Dague looked at an increasing premium schedule in the Wisconsin Medicaid context where the first jump was from $0 to $10 and then a series of jumps from $10 to ~$200 per month.
The jump from $0 to 10% had the same enrollment effects as the total sum of jumps from $10 to $200.
It is all about the behavioral frictions being introduced.
Your point that FREE is not $0 as a concept makes a lot of intuitive sense. Not sure how to test it though.
Roger Moore
@JWR:
Covered California is California’s name for its implementation of Obamacare, just as MediCal is our implementation of Medicaid. LA Care is an LA County program that started as a publicly run Medicaid/MediCal program and then expanded to include coverage under PPACA when it went live.
ETA: IOW, LA Care is basically a local implementation of the public option, so it’s an interesting test of the concept.

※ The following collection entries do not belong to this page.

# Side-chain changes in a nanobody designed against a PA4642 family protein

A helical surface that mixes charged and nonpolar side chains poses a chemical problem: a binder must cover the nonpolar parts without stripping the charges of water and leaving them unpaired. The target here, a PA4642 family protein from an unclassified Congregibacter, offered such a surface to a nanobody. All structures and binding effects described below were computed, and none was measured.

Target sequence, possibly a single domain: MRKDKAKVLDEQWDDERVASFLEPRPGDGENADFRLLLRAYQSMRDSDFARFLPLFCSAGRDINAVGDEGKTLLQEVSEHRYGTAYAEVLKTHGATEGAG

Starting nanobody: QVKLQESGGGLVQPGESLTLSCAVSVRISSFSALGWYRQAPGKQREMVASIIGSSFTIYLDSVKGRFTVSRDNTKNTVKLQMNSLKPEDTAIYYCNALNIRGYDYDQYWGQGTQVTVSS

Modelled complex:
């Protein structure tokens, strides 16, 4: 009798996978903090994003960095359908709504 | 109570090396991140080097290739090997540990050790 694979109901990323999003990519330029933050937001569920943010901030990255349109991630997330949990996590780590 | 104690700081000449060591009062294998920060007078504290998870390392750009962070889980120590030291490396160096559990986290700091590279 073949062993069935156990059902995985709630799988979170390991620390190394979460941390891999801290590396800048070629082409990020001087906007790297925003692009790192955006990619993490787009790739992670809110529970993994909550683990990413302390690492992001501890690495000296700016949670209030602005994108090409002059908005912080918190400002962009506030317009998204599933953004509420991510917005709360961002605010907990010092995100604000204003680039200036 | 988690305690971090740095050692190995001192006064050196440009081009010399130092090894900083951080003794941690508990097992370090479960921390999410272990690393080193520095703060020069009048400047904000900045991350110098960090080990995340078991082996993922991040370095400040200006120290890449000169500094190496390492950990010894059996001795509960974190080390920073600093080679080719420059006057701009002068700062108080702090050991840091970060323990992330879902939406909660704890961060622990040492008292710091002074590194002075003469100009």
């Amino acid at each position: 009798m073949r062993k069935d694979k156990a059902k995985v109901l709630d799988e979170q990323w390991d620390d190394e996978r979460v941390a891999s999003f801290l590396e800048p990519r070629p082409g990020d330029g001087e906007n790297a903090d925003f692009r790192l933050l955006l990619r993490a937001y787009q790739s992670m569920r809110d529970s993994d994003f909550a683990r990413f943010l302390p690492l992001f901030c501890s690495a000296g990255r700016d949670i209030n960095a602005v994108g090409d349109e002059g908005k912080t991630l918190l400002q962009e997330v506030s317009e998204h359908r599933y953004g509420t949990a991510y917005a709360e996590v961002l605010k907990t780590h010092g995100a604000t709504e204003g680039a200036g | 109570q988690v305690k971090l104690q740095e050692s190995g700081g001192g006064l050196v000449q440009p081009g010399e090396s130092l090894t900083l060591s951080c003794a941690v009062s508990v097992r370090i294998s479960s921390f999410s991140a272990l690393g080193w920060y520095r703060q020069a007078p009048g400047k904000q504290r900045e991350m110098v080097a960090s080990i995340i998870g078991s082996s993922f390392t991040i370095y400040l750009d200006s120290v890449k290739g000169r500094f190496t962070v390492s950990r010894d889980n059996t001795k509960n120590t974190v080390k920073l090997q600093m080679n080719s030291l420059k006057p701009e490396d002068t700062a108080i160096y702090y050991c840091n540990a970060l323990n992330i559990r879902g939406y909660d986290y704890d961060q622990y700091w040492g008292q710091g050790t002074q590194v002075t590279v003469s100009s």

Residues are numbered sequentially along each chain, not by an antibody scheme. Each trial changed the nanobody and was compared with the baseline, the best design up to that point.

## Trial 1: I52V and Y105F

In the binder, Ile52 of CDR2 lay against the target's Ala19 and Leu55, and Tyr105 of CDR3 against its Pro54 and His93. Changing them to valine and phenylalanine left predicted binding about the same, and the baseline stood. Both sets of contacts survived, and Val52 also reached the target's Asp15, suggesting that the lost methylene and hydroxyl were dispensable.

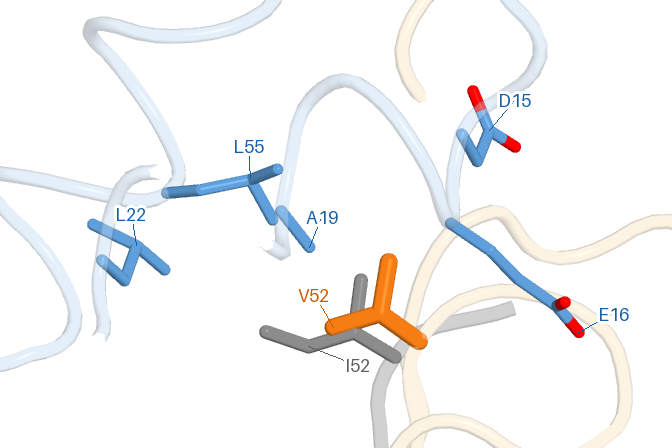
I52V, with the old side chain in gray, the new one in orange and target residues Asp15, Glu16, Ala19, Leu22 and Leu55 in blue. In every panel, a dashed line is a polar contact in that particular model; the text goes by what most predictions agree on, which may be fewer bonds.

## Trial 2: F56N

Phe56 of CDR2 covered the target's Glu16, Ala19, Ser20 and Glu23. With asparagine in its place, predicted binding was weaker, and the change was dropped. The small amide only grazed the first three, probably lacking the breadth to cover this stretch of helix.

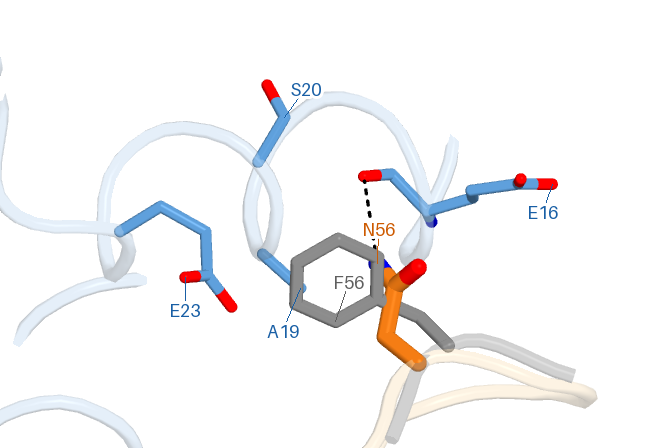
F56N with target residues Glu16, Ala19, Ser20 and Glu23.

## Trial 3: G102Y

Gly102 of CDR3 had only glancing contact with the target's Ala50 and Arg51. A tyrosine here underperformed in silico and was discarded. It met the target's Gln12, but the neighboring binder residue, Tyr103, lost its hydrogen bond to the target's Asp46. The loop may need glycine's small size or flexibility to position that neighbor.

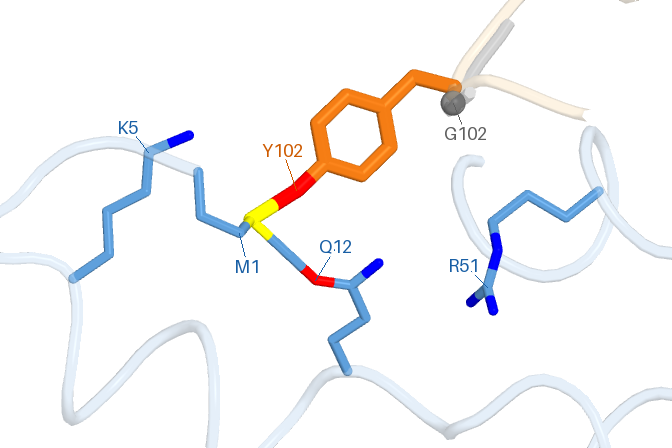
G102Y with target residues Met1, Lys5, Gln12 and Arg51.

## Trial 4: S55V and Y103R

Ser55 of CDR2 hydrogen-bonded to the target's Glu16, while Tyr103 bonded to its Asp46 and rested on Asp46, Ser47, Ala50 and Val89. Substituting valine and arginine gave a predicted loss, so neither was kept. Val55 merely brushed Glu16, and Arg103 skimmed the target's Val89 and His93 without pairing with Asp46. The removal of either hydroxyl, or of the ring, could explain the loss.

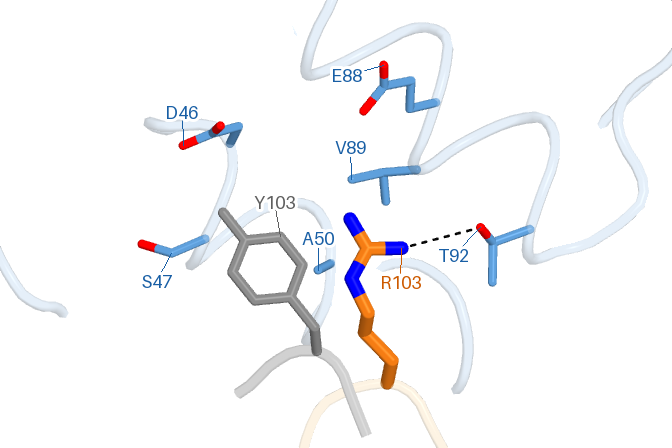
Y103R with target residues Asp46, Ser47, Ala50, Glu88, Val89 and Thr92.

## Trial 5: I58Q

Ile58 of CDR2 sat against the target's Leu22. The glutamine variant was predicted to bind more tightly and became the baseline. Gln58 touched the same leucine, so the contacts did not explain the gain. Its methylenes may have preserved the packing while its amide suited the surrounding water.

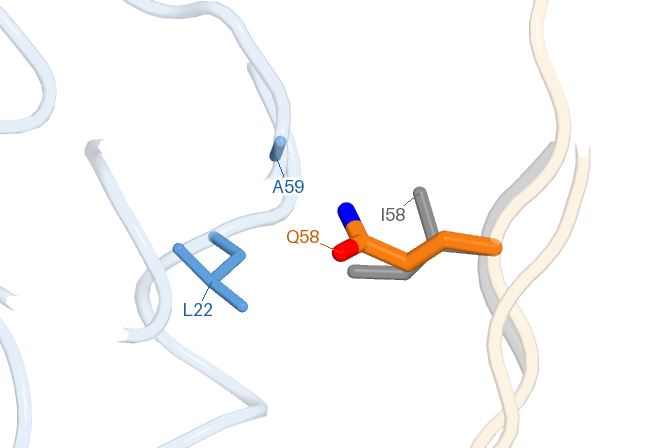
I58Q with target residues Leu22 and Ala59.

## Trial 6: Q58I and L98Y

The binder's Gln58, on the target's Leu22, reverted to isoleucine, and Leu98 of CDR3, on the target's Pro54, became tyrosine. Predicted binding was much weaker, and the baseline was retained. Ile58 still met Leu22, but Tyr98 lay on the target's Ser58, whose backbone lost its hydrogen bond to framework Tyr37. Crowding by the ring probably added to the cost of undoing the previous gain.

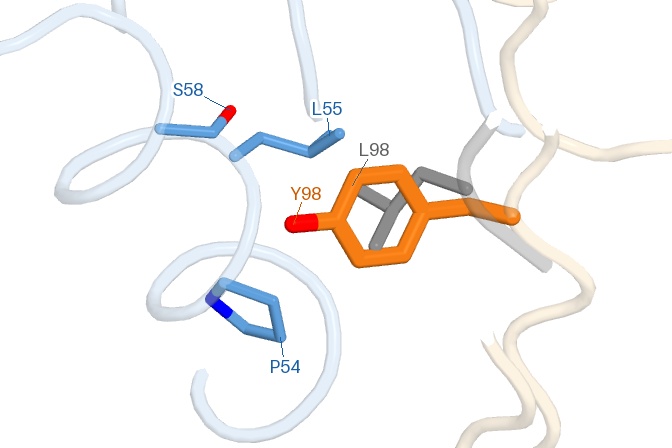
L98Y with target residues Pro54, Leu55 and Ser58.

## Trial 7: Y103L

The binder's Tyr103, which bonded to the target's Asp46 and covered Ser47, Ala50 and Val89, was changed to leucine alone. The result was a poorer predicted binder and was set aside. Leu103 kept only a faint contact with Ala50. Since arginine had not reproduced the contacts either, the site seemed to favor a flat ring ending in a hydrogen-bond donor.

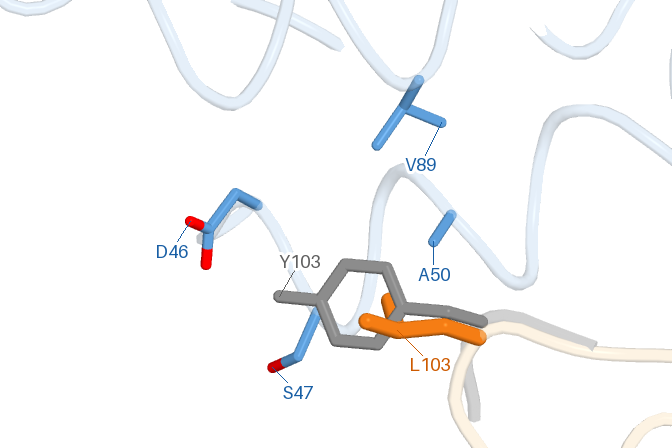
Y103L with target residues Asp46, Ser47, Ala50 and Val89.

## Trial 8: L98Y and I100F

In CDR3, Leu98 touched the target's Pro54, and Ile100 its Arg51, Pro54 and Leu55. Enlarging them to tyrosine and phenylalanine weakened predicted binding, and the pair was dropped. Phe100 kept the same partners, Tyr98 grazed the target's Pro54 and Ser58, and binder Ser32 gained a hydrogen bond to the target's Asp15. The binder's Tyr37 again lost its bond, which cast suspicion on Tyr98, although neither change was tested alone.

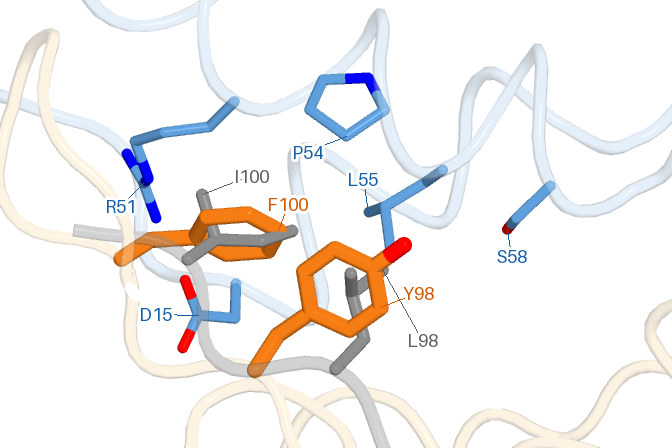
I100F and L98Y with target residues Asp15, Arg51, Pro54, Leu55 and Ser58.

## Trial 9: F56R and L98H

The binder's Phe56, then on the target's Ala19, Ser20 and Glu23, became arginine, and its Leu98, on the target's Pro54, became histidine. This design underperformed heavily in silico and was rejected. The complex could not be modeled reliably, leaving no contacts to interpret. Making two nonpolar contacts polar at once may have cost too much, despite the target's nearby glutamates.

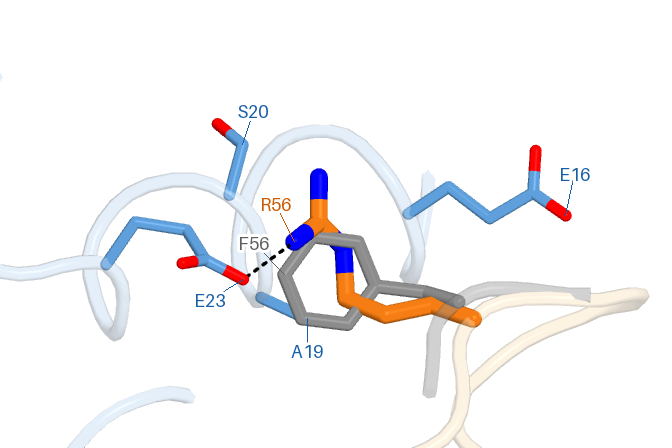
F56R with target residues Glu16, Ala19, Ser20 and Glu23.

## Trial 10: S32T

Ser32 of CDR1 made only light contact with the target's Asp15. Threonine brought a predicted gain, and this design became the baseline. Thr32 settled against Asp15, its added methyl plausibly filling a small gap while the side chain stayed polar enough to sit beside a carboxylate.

It seems to have attracted a lot of people, but it hasn’t pushed the conventional insurance companies out of the market.
Anonymous At Work
@David Anderson: It’s a weird question but I witnessed people who bill at $100+/hour endure extra traffic to avoid a $5 toll. Driving on a “free” road was a right; saving time (and netting more money) on a toll road was a cost.
You’re right that it would be hard to test because it involves getting behind or around cognitive recognition of “they’re asking me about money decisions”.

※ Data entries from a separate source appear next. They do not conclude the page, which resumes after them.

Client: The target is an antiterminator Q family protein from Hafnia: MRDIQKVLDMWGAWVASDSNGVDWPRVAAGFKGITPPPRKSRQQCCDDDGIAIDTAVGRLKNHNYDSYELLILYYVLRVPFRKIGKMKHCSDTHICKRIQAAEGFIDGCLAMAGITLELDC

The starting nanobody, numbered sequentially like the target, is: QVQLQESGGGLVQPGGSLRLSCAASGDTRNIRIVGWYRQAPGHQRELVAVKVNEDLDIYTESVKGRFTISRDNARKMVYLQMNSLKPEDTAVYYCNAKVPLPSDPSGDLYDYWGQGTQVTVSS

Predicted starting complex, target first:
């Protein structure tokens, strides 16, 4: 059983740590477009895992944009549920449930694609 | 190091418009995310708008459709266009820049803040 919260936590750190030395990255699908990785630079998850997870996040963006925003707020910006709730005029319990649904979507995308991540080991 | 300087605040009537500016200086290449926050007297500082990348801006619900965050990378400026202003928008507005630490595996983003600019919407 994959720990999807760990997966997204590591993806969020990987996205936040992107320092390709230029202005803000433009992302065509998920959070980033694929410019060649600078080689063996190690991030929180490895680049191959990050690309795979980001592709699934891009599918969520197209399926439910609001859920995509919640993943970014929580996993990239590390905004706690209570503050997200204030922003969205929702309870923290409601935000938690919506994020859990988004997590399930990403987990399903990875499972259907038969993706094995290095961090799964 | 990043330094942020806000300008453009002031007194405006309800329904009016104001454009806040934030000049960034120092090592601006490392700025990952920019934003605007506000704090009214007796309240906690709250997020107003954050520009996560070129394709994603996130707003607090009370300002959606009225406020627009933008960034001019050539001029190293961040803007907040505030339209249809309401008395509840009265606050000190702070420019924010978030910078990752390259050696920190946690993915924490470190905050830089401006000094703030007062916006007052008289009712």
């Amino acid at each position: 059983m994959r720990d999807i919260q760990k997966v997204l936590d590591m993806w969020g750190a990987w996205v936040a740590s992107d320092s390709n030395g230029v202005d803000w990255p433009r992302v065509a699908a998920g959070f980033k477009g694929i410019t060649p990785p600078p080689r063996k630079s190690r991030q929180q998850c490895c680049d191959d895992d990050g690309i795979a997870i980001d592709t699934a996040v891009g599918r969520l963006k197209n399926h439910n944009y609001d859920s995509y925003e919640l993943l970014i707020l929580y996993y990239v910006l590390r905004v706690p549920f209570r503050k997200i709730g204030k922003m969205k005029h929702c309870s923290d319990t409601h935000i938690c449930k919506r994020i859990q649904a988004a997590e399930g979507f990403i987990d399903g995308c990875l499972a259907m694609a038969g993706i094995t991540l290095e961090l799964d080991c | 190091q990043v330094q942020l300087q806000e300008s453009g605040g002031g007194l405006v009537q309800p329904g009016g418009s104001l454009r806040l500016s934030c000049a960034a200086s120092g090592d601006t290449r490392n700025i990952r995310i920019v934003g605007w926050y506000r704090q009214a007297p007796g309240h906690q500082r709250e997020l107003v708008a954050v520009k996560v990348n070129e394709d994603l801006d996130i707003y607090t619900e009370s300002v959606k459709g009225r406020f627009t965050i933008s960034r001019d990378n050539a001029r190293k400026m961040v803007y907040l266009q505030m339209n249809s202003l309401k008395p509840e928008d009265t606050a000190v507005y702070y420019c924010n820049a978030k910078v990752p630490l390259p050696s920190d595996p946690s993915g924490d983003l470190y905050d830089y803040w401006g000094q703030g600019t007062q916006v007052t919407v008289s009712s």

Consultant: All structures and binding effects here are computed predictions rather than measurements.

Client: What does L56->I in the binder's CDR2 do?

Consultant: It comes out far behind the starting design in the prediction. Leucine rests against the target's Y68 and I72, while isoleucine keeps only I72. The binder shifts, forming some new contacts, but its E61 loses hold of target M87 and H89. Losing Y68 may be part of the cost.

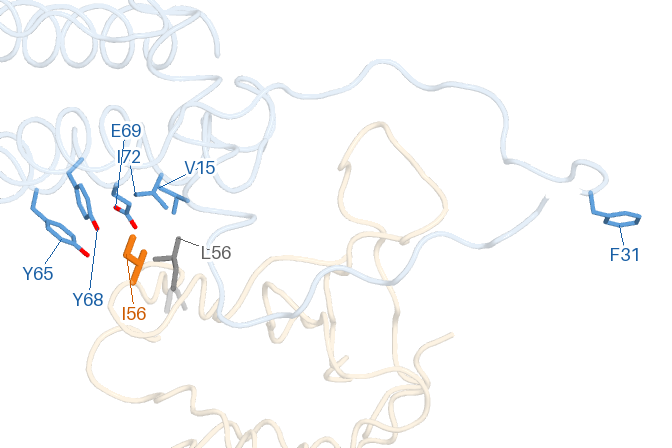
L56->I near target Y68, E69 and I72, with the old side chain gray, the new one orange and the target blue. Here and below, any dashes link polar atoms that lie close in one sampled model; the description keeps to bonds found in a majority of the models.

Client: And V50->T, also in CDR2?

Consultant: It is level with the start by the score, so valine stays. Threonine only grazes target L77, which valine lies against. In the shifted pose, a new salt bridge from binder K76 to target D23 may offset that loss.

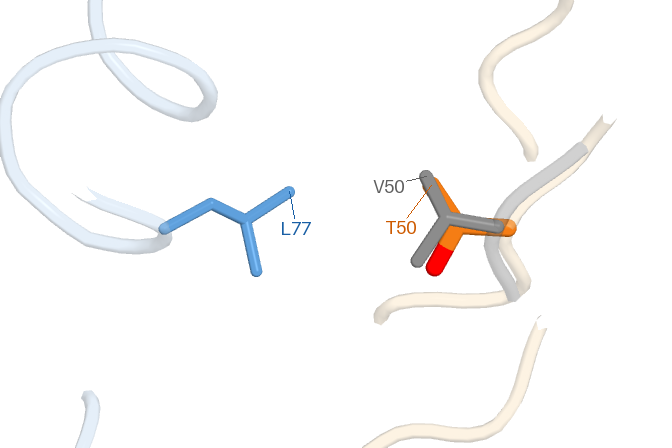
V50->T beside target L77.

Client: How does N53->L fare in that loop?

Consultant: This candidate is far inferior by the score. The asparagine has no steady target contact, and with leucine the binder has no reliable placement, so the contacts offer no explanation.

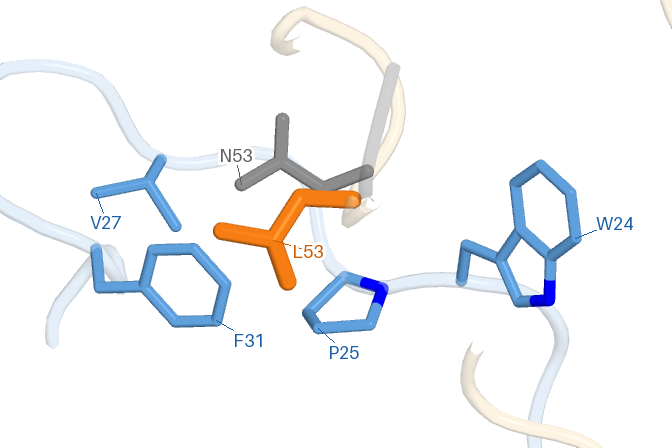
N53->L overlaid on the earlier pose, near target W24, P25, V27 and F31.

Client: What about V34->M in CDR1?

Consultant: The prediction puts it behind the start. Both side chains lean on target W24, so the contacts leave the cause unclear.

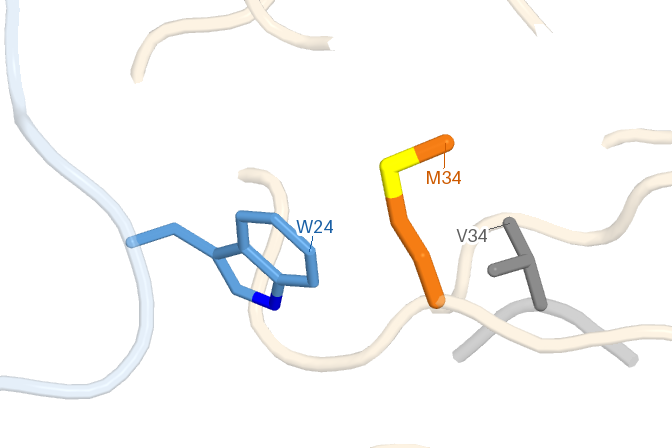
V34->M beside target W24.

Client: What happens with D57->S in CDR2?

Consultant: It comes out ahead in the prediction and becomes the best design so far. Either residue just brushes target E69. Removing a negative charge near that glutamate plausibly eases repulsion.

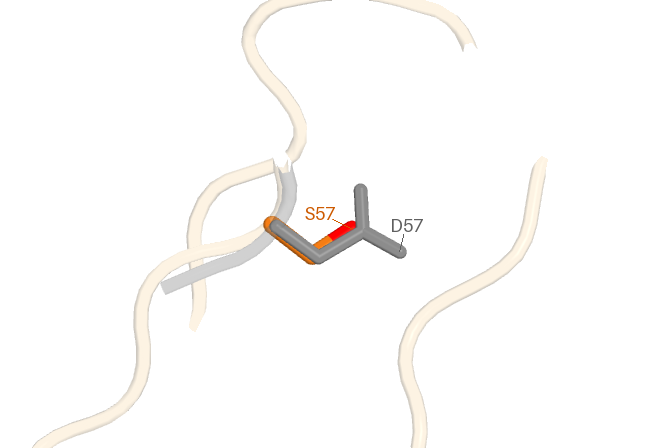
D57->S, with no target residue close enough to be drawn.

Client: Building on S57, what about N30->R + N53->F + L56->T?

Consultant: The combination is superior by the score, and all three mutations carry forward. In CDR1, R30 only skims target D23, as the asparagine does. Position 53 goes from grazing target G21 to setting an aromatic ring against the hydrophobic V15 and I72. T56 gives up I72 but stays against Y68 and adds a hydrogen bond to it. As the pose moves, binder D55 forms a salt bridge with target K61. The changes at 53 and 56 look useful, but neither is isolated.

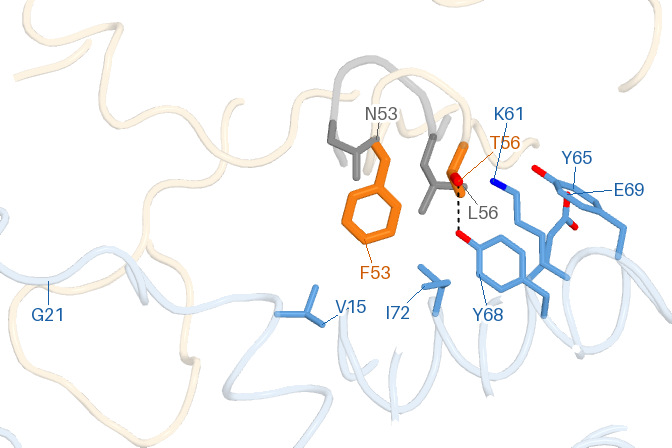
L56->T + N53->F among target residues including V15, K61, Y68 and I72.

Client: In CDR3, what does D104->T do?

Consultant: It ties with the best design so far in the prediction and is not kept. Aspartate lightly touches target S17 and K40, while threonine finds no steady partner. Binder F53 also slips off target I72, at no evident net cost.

The only way, in your area, I could imagine the testing is automatic enrollment for those who qualify for a $0 premium plan versus manual enrollment in the plan, and then test satisfaction, drop-outs, etc. when the groups cross-over. Just not sure how to test it ETHICALLY.
MattF
Have you seen this WaPo map of US FICO scores by county? (Gift link) Turns out that the lower credit ratings in the South are due to medical debt (article says).
David Anderson
@Anonymous At Work: Oh, the mirror of that was already done by McIntyre et al….
https://www.nber.org/system/files/working_papers/w28630/w28630.pdf
Major Major Major Major
Interesting result, excited to read about it. Can you let me know when this is available?
JWR
@David Anderson: Thanks for that, but I think what I’m asking is whether those two programs, Covered L.A. and CA, were born of the ACAs Medicaid expansion.
JWR
@Roger Moore: Aha! I thought so! Thanks very much!
ETA I have a quite rightwing brother and he will be so mad. ;)
Major Major Major Major
@Roger Moore: is that like Healthy SF then?
glc
Interesting concept but I’m guessing misprint.